Spine surgeons' biggest threats headed into 2024


The spine field has exciting innovations and opportunities for surgeons to improve patient care. But there are also roadblocks holding surgeons back from truly delivering the best care possible for patients.

Independent spine surgeons are seeing financial challenges from workforce shortages, high labor and supply costs, and pressure to invest in new technologies. The most significant challenge in 2023 has been the burden of increased prior authorizations and insurers requiring more approvals before surgeons can render care.

At the 20th Spine, Orthopedic and Pain Management-Driven ASC Conference in June, a panel of spine surgeons shared their experiences with prior authorizations and changing payer policies.

"[Prior authorizations] seem to be an ever-moving target," said Carlos Bagley, MD, chair of the department of neurosurgery, co-chair of the neurosciences division and co-medical director of the Saint Luke's Bloch Neurosciences Institute in Kansas City, Mo. "It creates additional challenges for efficiency and just good quality patient care."

Ernest Braxton, MD, a surgeon at Vail-Summit Orthopaedics & Neurosurgery in Vail, Colo., agreed.

"The biggest holdup in getting patients to the OR used to be getting pre-op clearance, a medical reason, but now the biggest reason is insurance preauthorizations," he said. "The usual threats always loom over the horizon. I think they're very real existential threats of decreased reimbursement, erosion of our contracts, which just makes it harder for us to maintain private practice."

Frank Phillips, MD, a spine surgeon at Midwest Orthopaedics at Rush and director of the division of spine surgery at Rush University Medical Center, has also seen payer challenges ramp up in the last year.

"The payers have the deck stacked in their favor," he said. "We all know we fight those battles on a one-on-one basis for illogical denials … Years ago they would say we didn't have evidence for what we do. We've done a really good job over the last 20 years of providing a lot of good evidence and good data, but it doesn't seem to have much effect."

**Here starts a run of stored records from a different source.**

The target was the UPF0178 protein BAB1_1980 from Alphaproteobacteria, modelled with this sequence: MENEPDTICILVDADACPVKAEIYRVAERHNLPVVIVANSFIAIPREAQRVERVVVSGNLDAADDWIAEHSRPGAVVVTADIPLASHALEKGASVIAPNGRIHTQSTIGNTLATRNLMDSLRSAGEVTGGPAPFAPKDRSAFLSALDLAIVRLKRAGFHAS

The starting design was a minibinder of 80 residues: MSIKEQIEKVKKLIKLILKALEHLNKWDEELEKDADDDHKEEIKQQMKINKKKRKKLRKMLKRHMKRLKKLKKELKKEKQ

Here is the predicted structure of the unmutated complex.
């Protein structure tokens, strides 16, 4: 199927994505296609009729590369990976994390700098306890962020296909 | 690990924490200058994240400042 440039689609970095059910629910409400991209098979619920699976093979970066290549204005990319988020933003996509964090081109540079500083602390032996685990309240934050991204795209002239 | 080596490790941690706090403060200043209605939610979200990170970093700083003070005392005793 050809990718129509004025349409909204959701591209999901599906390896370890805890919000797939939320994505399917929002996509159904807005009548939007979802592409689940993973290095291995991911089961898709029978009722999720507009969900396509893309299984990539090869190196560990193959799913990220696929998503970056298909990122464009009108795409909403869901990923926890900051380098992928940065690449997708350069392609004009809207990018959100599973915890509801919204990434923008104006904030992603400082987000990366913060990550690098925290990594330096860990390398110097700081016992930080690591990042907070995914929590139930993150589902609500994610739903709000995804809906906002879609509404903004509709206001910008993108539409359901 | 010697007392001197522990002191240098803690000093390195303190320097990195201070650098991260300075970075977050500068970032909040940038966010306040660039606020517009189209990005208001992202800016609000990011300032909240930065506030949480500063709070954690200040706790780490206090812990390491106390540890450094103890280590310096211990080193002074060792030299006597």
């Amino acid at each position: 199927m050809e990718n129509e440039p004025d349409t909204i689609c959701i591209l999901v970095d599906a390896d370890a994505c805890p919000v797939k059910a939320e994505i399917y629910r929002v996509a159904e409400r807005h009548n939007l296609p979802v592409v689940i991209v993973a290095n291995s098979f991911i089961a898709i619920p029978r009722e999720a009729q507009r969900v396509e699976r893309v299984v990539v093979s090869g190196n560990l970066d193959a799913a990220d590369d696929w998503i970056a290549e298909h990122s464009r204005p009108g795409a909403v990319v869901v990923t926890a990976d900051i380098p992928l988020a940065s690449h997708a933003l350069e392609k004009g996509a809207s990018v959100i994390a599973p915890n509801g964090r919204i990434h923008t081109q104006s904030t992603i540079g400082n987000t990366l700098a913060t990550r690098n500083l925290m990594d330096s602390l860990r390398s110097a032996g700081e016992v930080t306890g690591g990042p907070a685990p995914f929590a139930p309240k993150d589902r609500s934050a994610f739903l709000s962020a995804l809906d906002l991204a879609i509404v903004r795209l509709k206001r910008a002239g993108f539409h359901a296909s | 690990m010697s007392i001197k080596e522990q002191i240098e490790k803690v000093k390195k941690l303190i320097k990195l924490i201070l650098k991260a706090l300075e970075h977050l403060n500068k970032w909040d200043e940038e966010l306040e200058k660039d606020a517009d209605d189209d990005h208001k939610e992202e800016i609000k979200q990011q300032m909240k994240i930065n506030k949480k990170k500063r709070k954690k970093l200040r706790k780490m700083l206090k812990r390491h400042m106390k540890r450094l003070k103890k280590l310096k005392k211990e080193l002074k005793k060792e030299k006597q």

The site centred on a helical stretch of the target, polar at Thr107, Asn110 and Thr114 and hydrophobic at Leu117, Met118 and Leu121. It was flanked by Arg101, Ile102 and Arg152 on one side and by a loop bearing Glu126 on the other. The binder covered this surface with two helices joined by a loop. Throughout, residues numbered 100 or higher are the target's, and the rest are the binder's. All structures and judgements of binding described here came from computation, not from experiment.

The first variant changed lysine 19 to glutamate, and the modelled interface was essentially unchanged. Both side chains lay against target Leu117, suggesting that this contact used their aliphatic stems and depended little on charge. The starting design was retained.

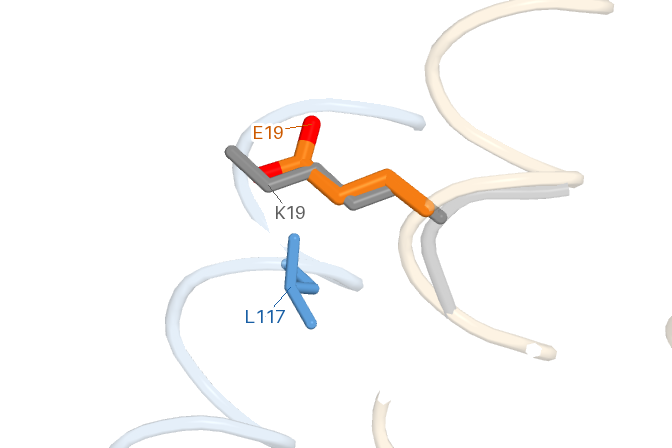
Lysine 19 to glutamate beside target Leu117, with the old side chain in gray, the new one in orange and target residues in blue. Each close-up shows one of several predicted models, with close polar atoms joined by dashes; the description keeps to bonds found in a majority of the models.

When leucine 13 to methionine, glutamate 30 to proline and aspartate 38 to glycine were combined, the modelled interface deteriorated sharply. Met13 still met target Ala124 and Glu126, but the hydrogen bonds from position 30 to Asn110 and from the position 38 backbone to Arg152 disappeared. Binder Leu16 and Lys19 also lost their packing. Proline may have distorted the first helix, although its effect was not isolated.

These challenges are evergreen, and Dr. Braxton's team surveyed the landscape and found a new opportunity to drive patient care. Surgeons can despair, he said, but that isn't very fun.

"Instead of wallowing in self-pity and despair, we're seeing newer opportunities," he said. "I happen to live in a place where there's a lot of medical tourism and we're focusing more on getting people who are out of state and even international to get care out in Colorado."

He has developed strong patient relationships that "transcend geographical boundaries'' as patients choose to travel and see him for degenerative conditions. He sees relationships with insurance companies and investment in improved technology as well as the site of service changing more to the outpatient setting.

The transition to more outpatient spine surgery could mean more alignment, or more contention, between hospitals and surgeon groups.

"The venue of care and how we pay for [new technology in spine] is critical as we move more to outpatient facilities," said Dr. Phillips. "I think that now the relationship between hospitals and ASCs is becoming more and more challenging as hospitals see their cash cows moving away. I think those are the things we're going to deal with over the next five years."